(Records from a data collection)
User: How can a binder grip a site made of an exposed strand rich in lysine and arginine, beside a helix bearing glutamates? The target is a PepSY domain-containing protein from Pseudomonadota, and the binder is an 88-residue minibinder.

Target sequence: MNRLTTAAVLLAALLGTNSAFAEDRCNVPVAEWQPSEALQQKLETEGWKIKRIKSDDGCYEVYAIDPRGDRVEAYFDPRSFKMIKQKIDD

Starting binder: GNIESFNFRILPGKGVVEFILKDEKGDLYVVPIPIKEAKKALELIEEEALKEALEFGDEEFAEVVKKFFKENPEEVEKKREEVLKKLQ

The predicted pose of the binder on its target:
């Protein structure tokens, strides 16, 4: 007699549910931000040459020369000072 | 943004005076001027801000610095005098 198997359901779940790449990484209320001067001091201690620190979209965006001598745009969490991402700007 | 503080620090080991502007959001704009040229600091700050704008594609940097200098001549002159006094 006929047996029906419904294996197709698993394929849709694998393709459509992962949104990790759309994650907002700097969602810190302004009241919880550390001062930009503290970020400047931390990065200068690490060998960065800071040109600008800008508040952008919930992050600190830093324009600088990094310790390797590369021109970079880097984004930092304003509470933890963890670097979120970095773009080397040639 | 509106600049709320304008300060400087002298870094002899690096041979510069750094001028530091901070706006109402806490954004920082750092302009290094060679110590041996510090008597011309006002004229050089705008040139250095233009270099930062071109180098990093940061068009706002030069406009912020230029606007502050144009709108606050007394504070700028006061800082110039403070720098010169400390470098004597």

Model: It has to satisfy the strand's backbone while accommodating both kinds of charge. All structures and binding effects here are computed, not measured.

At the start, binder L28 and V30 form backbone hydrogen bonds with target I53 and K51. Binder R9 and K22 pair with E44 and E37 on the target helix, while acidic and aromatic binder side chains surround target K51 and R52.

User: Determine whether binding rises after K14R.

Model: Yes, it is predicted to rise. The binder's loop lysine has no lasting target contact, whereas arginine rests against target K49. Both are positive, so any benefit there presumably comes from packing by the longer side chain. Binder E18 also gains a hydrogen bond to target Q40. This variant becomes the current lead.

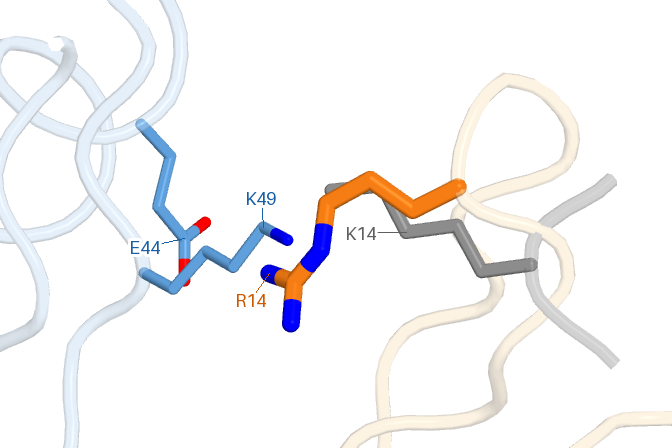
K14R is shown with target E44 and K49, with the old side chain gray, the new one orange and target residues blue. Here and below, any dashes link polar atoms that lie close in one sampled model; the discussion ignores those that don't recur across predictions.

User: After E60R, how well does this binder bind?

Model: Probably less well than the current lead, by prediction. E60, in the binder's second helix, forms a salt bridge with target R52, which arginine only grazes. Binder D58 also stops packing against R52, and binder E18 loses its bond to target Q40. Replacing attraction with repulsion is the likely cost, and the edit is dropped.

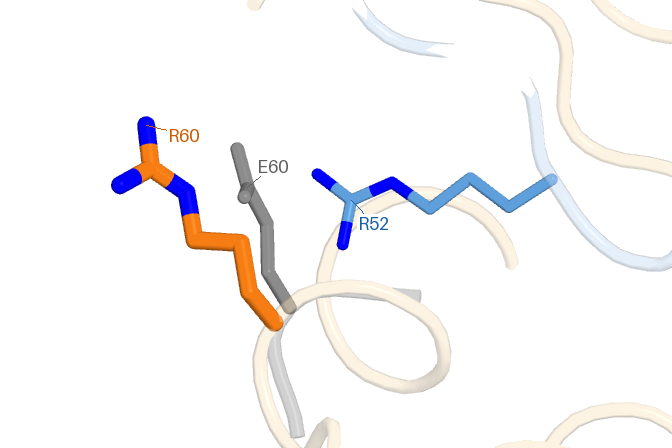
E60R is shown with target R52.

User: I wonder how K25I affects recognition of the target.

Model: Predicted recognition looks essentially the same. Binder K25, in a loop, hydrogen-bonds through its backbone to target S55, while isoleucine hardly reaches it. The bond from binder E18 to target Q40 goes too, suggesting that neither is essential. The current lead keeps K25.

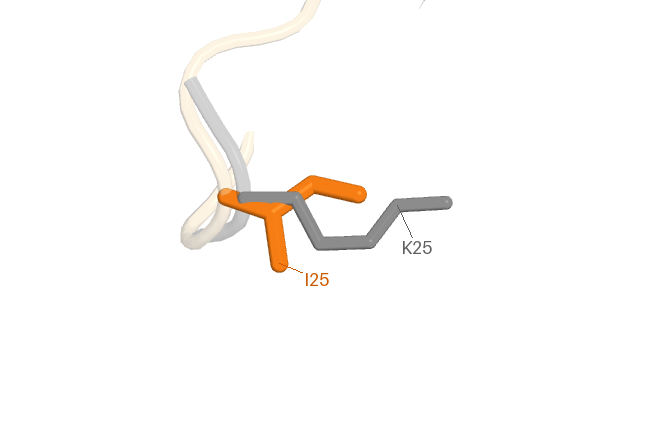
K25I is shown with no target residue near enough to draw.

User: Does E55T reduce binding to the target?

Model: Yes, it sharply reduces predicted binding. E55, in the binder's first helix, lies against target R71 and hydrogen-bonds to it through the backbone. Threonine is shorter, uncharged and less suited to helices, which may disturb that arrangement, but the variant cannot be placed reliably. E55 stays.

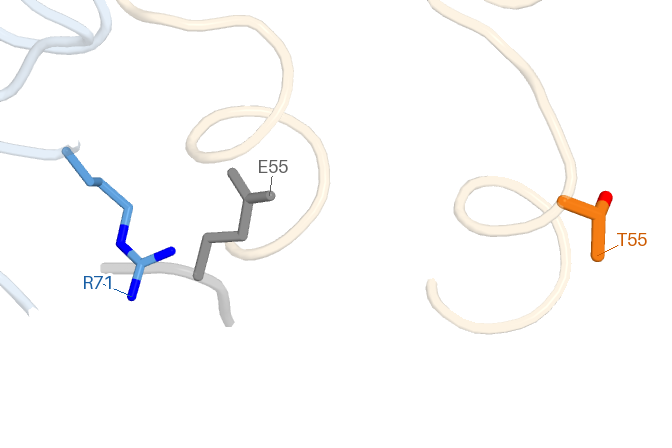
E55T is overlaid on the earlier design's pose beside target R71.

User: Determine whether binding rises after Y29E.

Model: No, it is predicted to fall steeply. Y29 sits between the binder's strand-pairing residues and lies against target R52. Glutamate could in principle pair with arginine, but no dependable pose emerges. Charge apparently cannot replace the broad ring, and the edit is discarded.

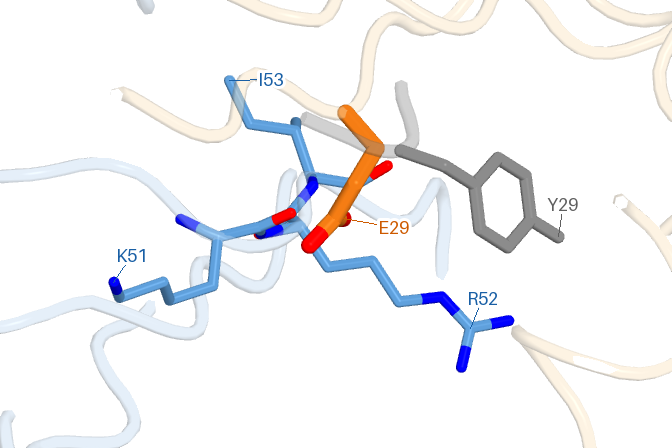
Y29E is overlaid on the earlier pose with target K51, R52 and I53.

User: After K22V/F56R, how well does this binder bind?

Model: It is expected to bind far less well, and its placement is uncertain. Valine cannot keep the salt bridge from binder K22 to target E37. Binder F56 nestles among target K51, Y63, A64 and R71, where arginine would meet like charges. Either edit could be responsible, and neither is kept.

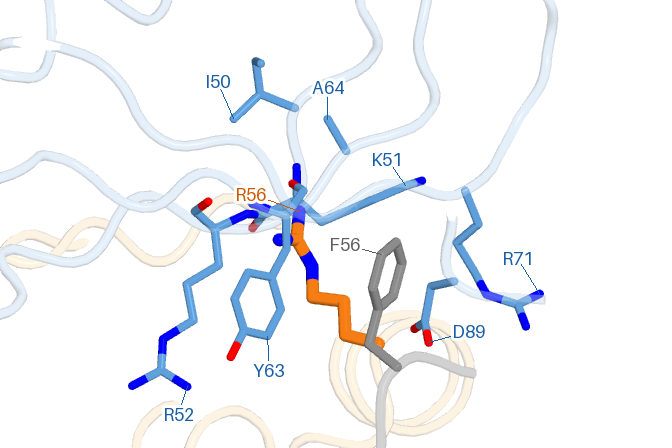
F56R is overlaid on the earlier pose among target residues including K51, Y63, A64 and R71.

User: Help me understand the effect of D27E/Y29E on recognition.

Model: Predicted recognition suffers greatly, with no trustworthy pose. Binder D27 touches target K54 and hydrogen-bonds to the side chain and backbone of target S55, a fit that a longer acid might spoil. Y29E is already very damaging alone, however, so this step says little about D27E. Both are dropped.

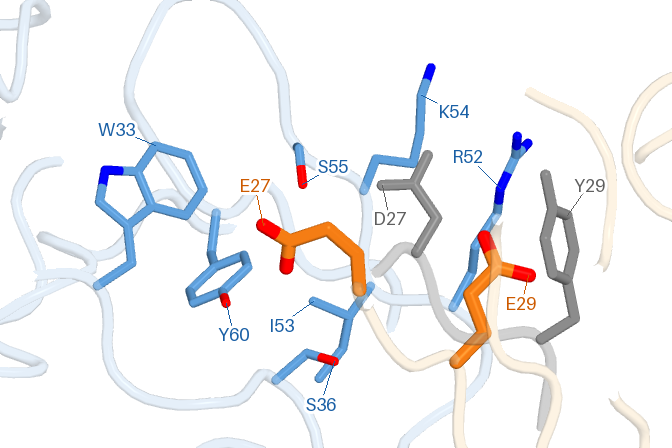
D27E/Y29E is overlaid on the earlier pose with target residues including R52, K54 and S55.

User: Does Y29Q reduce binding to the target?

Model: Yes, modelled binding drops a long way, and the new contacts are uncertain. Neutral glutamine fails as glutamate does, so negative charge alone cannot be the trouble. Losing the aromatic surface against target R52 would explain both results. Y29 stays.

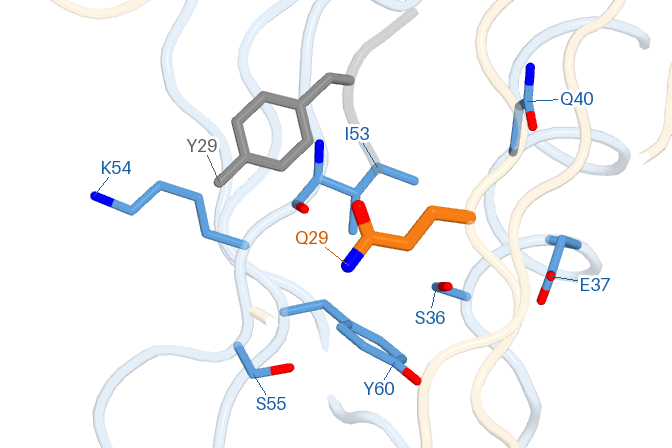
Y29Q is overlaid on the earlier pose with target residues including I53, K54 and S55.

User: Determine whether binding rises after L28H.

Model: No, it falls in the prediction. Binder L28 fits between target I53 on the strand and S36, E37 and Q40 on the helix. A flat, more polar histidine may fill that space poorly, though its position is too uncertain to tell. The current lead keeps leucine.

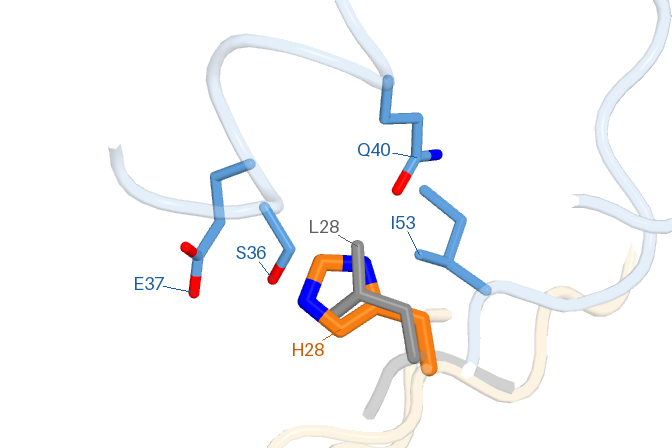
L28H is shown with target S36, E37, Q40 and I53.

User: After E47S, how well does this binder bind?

### ASSIGNED TASK
Would you please repeat each record exactly? Leave the pictures out.

### EXERCISE ANSWER
User: How can a binder grip a site made of an exposed strand rich in lysine and arginine, beside a helix bearing glutamates? The target is a PepSY domain-containing protein from Pseudomonadota, and the binder is an 88-residue minibinder.

Target sequence: MNRLTTAAVLLAALLGTNSAFAEDRCNVPVAEWQPSEALQQKLETEGWKIKRIKSDDGCYEVYAIDPRGDRVEAYFDPRSFKMIKQKIDD

Starting binder: GNIESFNFRILPGKGVVEFILKDEKGDLYVVPIPIKEAKKALELIEEEALKEALEFGDEEFAEVVKKFFKENPEEVEKKREEVLKKLQ

The predicted pose of the binder on its target:
């Protein structure tokens, strides 16, 4: 007699549910931000040459020369000072 | 943004005076001027801000610095005098 198997359901779940790449990484209320001067001091201690620190979209965006001598745009969490991402700007 | 503080620090080991502007959001704009040229600091700050704008594609940097200098001549002159006094 006929047996029906419904294996197709698993394929849709694998393709459509992962949104990790759309994650907002700097969602810190302004009241919880550390001062930009503290970020400047931390990065200068690490060998960065800071040109600008800008508040952008919930992050600190830093324009600088990094310790390797590369021109970079880097984004930092304003509470933890963890670097979120970095773009080397040639 | 509106600049709320304008300060400087002298870094002899690096041979510069750094001028530091901070706006109402806490954004920082750092302009290094060679110590041996510090008597011309006002004229050089705008040139250095233009270099930062071109180098990093940061068009706002030069406009912020230029606007502050144009709108606050007394504070700028006061800082110039403070720098010169400390470098004597």

Model: It has to satisfy the strand's backbone while accommodating both kinds of charge. All structures and binding effects here are computed, not measured.

At the start, binder L28 and V30 form backbone hydrogen bonds with target I53 and K51. Binder R9 and K22 pair with E44 and E37 on the target helix, while acidic and aromatic binder side chains surround target K51 and R52.

User: Determine whether binding rises after K14R.

Model: Yes, it is predicted to rise. The binder's loop lysine has no lasting target contact, whereas arginine rests against target K49. Both are positive, so any benefit there presumably comes from packing by the longer side chain. Binder E18 also gains a hydrogen bond to target Q40. This variant becomes the current lead.

K14R is shown with target E44 and K49, with the old side chain gray, the new one orange and target residues blue. Here and below, any dashes link polar atoms that lie close in one sampled model; the discussion ignores those that don't recur across predictions.

User: After E60R, how well does this binder bind?

Model: Probably less well than the current lead, by prediction. E60, in the binder's second helix, forms a salt bridge with target R52, which arginine only grazes. Binder D58 also stops packing against R52, and binder E18 loses its bond to target Q40. Replacing attraction with repulsion is the likely cost, and the edit is dropped.

E60R is shown with target R52.

User: I wonder how K25I affects recognition of the target.

Model: Predicted recognition looks essentially the same. Binder K25, in a loop, hydrogen-bonds through its backbone to target S55, while isoleucine hardly reaches it. The bond from binder E18 to target Q40 goes too, suggesting that neither is essential. The current lead keeps K25.

K25I is shown with no target residue near enough to draw.

User: Does E55T reduce binding to the target?

Model: Yes, it sharply reduces predicted binding. E55, in the binder's first helix, lies against target R71 and hydrogen-bonds to it through the backbone. Threonine is shorter, uncharged and less suited to helices, which may disturb that arrangement, but the variant cannot be placed reliably. E55 stays.

E55T is overlaid on the earlier design's pose beside target R71.

User: Determine whether binding rises after Y29E.

Model: No, it is predicted to fall steeply. Y29 sits between the binder's strand-pairing residues and lies against target R52. Glutamate could in principle pair with arginine, but no dependable pose emerges. Charge apparently cannot replace the broad ring, and the edit is discarded.

Y29E is overlaid on the earlier pose with target K51, R52 and I53.

User: After K22V/F56R, how well does this binder bind?

Model: It is expected to bind far less well, and its placement is uncertain. Valine cannot keep the salt bridge from binder K22 to target E37. Binder F56 nestles among target K51, Y63, A64 and R71, where arginine would meet like charges. Either edit could be responsible, and neither is kept.

F56R is overlaid on the earlier pose among target residues including K51, Y63, A64 and R71.

User: Help me understand the effect of D27E/Y29E on recognition.

Model: Predicted recognition suffers greatly, with no trustworthy pose. Binder D27 touches target K54 and hydrogen-bonds to the side chain and backbone of target S55, a fit that a longer acid might spoil. Y29E is already very damaging alone, however, so this step says little about D27E. Both are dropped.

D27E/Y29E is overlaid on the earlier pose with target residues including R52, K54 and S55.

User: Does Y29Q reduce binding to the target?

Model: Yes, modelled binding drops a long way, and the new contacts are uncertain. Neutral glutamine fails as glutamate does, so negative charge alone cannot be the trouble. Losing the aromatic surface against target R52 would explain both results. Y29 stays.

Y29Q is overlaid on the earlier pose with target residues including I53, K54 and S55.

User: Determine whether binding rises after L28H.

Model: No, it falls in the prediction. Binder L28 fits between target I53 on the strand and S36, E37 and Q40 on the helix. A flat, more polar histidine may fill that space poorly, though its position is too uncertain to tell. The current lead keeps leucine.

L28H is shown with target S36, E37, Q40 and I53.

User: After E47S, how well does this binder bind?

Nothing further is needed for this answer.